Education is the foundation of the state, and in the “Laws” he would make it compulsory. The women are to receive the same training as the men. Children are to be taught to honor their parents and respect their elders. The direction in which education starts a man will determine his future life. In early childhood education is to be made attractive, although to unduly honor the likings of children is to spoil them. The tales which children are permitted to hear must be models of virtuous thought. Harmful tales concerning the gods and heroes are prohibited, but noble traits and deeds of endurance are to be emphasized. Youth should imitate no baseness, but what is temperate, holy, free, and courageous; for “imitations, beginning in early youth, at last sink into the constitution and become a second nature.” Children must not be frightened with ghost stories and reference to the infernal world.

Excessive athletics makes men stupid and subject to disease. The kinds of music employed in education must inspire courage, reverence, freedom, and temperance. Art should present true beauty and grace, to draw the soul of childhood into harmony with the beauty of reason. “Rhythm and harmony find their way into the secret places of the soul, making the soul graceful of him who is rightly educated.” Good language and music and grace and rhythm depend on simplicity.

Arithmetic cultivates quickness, and teaches abstract number and necessary truth. Geometry deals with axiomatic knowledge and will draw the soul toward truth. Astronomy compels the mind to look upward. It is to be studied not so much for practical use, as in navigation, but because the mind is purified and illumined thereby. In this connection Plato maintains his position against those who carp at the so-called useless studies.
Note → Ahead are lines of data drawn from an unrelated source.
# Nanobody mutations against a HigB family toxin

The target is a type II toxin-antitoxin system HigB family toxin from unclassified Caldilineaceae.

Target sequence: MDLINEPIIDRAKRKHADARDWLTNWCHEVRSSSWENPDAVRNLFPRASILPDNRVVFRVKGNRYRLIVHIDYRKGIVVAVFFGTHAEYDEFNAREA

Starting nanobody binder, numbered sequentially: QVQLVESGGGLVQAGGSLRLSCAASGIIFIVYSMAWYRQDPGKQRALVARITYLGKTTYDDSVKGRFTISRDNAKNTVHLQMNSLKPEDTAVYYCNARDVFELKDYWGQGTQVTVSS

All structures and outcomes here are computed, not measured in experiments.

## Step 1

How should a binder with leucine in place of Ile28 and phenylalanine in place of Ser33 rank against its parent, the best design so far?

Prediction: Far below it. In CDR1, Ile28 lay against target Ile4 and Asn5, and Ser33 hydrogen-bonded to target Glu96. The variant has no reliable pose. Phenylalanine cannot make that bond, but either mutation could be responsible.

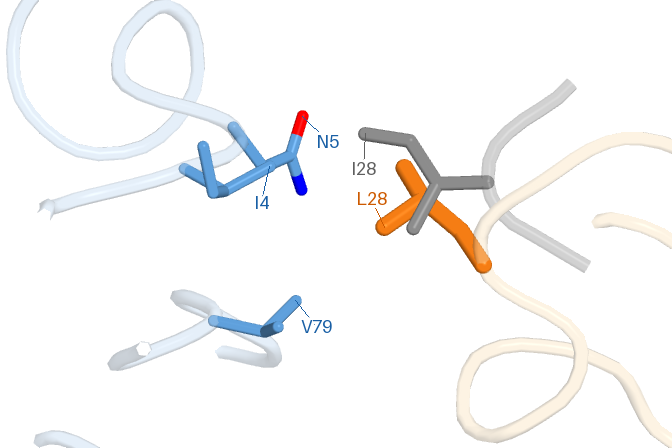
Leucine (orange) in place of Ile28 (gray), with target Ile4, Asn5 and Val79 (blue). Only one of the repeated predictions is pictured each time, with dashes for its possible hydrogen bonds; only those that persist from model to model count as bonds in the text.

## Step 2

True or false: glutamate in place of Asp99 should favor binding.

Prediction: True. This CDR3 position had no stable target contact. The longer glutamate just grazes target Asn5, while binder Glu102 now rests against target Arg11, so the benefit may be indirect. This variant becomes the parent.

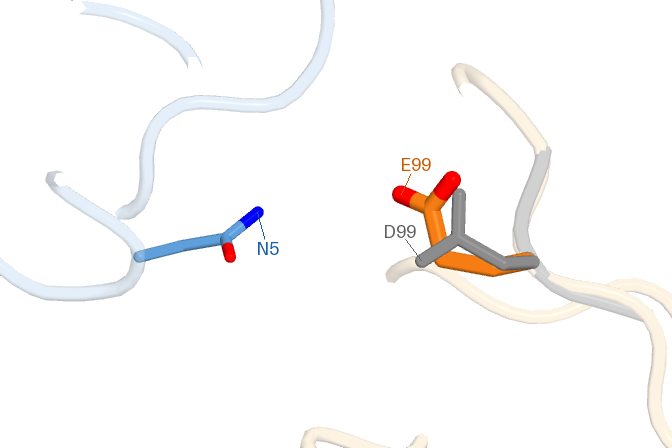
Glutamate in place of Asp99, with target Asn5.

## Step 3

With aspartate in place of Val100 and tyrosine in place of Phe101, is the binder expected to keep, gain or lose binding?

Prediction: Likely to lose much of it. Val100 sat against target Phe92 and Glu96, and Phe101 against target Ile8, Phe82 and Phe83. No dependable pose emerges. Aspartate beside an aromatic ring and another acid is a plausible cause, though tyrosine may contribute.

Plato’s ideal state offends the thought of conservative men more than all else in his writings, but it was conceived in view of the highest ideas of virtue and justice. It was simply bad psychology. He enumerates and describes five kinds of states and the corresponding five types of individual character. Indeed he studies justice first in the ideal state, and then in the individual. The three impulses of the soul are compared with the three classes of citizens in the state, and to each he ascribes its excellence, thus forming his list of virtues. But we cannot dwell upon this phase of Plato’s teachings. We may, however, refer to his caricature of extreme democracy; it has a useful modern application.

In this state the father descends to his son and fears him, and the son is on a level with his father and does not fear him. The alien is equal to the citizen, and the slave to the master. The master fears and flatters his scholars, and the scholars despise their masters. The young man is on a level with the old, and old men, for fear of seeming morose and authoritative, condescend to the young and are full of pleasantry and gayety. Even the animals in the democracy show the spirit of equality, and the horses and asses march along the streets with all the rights and dignities of freemen, and will run at you if you do not get out of their way, and everything is just ready to burst with liberty. The citizens become sensitive and chafe at authority, and cease to care for the laws. Surely the statesman can turn to Plato for wisdom, for out of this condition grows tyranny.

And, correspondingly, the democratical young man, a kind of fin de siècle type, is described. Insolence he terms breeding, and anarchy liberty, and waste magnificence, and impudence courage.